What you should do -
Using the records below, give again exactly the lines from the line that contains "# Minibinder variants" through the line that contains "The target is B9", both ends included, and only those.

Records to process -
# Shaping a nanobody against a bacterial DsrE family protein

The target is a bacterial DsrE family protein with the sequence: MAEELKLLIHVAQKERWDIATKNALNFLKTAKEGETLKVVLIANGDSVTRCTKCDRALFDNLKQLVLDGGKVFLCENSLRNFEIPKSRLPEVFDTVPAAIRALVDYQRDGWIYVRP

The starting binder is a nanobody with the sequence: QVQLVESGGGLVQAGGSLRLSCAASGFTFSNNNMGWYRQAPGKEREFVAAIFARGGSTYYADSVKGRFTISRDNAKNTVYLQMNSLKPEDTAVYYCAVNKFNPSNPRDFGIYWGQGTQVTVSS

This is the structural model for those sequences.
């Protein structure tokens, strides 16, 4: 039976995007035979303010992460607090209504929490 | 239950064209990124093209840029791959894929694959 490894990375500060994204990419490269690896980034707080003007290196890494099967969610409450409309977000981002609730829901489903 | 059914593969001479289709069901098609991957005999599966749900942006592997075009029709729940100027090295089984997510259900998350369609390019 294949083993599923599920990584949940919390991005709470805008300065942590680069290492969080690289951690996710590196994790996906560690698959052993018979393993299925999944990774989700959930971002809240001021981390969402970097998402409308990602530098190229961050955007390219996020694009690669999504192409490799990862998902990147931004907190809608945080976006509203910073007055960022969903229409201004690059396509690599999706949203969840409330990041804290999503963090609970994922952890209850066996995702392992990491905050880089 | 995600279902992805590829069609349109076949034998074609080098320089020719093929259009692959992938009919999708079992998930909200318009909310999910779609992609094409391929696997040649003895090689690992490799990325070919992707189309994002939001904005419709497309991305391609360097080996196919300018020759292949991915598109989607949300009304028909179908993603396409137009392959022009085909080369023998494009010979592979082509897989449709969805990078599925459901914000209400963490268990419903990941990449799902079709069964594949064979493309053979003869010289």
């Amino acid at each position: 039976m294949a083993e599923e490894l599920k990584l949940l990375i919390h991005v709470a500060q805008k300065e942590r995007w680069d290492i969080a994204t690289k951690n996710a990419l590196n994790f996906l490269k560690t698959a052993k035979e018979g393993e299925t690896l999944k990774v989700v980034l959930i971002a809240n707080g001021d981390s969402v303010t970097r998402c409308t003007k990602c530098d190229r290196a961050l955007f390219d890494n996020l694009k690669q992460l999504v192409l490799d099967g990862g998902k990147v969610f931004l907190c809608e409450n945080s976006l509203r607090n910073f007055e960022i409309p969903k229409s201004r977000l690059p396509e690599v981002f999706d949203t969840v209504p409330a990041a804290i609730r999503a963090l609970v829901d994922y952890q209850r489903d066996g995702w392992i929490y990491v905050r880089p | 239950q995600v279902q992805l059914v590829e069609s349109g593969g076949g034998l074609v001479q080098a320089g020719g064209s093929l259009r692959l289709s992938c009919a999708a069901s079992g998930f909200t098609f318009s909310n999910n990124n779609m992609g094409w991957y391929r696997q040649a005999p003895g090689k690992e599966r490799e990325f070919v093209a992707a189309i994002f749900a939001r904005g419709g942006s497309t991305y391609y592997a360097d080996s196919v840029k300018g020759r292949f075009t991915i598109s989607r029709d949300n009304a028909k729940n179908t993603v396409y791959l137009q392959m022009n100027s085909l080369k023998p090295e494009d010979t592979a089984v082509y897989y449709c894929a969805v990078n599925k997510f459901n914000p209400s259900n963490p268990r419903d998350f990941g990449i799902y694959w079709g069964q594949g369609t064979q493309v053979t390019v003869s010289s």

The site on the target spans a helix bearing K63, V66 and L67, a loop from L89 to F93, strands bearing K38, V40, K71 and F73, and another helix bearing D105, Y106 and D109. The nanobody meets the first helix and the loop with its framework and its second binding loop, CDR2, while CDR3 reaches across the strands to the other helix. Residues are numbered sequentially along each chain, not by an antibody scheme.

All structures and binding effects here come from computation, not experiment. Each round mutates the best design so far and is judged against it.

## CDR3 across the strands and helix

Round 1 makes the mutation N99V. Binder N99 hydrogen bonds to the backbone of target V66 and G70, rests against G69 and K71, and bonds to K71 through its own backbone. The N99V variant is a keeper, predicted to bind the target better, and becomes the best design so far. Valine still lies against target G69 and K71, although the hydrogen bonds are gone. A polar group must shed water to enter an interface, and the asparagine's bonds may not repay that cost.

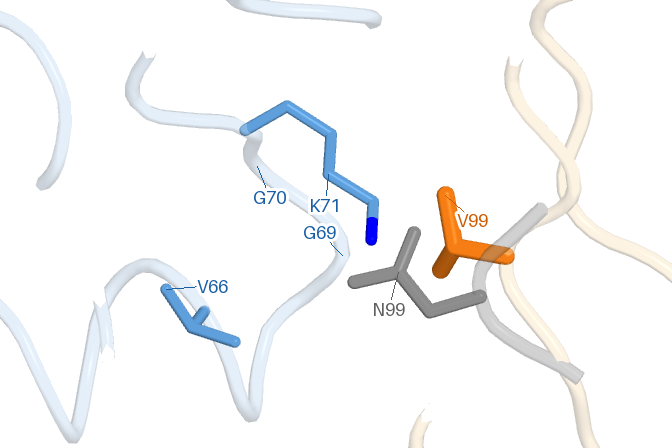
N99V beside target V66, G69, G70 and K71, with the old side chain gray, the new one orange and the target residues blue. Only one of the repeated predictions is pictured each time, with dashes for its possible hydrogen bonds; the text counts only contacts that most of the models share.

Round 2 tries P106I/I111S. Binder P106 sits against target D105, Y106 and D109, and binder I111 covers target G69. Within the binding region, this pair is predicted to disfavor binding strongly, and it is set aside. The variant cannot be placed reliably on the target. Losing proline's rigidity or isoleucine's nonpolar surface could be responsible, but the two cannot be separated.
...
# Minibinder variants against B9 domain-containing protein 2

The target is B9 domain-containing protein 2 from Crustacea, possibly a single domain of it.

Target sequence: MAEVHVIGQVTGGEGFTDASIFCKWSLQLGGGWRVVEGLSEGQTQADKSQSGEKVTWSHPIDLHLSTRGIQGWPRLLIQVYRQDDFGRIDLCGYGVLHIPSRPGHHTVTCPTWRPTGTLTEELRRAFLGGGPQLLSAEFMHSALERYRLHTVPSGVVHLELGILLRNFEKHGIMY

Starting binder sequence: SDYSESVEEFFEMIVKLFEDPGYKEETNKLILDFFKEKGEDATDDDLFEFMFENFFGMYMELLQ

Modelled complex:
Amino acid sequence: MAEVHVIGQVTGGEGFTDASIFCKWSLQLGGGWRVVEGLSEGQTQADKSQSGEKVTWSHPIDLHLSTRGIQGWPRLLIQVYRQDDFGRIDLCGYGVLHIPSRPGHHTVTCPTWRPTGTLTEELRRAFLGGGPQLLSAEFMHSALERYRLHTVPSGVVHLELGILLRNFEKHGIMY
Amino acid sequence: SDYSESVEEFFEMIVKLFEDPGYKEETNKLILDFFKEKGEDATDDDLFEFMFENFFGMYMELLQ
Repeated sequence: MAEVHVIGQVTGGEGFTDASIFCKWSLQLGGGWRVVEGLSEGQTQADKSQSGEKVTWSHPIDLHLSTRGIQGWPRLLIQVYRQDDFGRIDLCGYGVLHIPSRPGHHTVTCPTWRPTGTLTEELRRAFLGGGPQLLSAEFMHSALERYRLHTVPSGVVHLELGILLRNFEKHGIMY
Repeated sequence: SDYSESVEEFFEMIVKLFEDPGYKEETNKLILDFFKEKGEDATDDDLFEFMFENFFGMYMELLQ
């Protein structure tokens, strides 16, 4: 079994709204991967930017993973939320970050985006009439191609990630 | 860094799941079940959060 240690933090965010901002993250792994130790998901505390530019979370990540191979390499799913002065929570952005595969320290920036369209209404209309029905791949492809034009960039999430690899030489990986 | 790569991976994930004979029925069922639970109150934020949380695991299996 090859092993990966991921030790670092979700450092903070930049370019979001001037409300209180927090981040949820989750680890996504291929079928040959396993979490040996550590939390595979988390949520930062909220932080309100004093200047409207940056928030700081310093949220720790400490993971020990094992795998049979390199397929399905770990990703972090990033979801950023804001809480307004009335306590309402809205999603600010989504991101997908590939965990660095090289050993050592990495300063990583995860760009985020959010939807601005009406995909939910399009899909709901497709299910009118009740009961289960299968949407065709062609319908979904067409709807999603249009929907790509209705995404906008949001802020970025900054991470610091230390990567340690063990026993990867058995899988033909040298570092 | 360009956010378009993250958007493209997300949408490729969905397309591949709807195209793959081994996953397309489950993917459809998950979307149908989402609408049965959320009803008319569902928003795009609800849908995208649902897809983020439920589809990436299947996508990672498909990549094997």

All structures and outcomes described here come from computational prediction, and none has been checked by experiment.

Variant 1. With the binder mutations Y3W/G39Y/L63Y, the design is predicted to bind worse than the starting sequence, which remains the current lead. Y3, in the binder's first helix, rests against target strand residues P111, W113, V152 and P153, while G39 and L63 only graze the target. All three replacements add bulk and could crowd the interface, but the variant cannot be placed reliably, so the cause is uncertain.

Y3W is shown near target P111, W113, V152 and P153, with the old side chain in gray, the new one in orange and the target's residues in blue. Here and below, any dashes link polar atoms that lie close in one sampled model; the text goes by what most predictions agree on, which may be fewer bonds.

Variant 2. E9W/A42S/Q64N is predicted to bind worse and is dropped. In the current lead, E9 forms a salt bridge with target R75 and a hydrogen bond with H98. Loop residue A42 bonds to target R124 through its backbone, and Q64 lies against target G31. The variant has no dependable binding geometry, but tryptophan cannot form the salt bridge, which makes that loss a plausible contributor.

Solution for this task -
# Minibinder variants against B9 domain-containing protein 2

The target is B9 domain-containing protein 2 from Crustacea, possibly a single domain of it.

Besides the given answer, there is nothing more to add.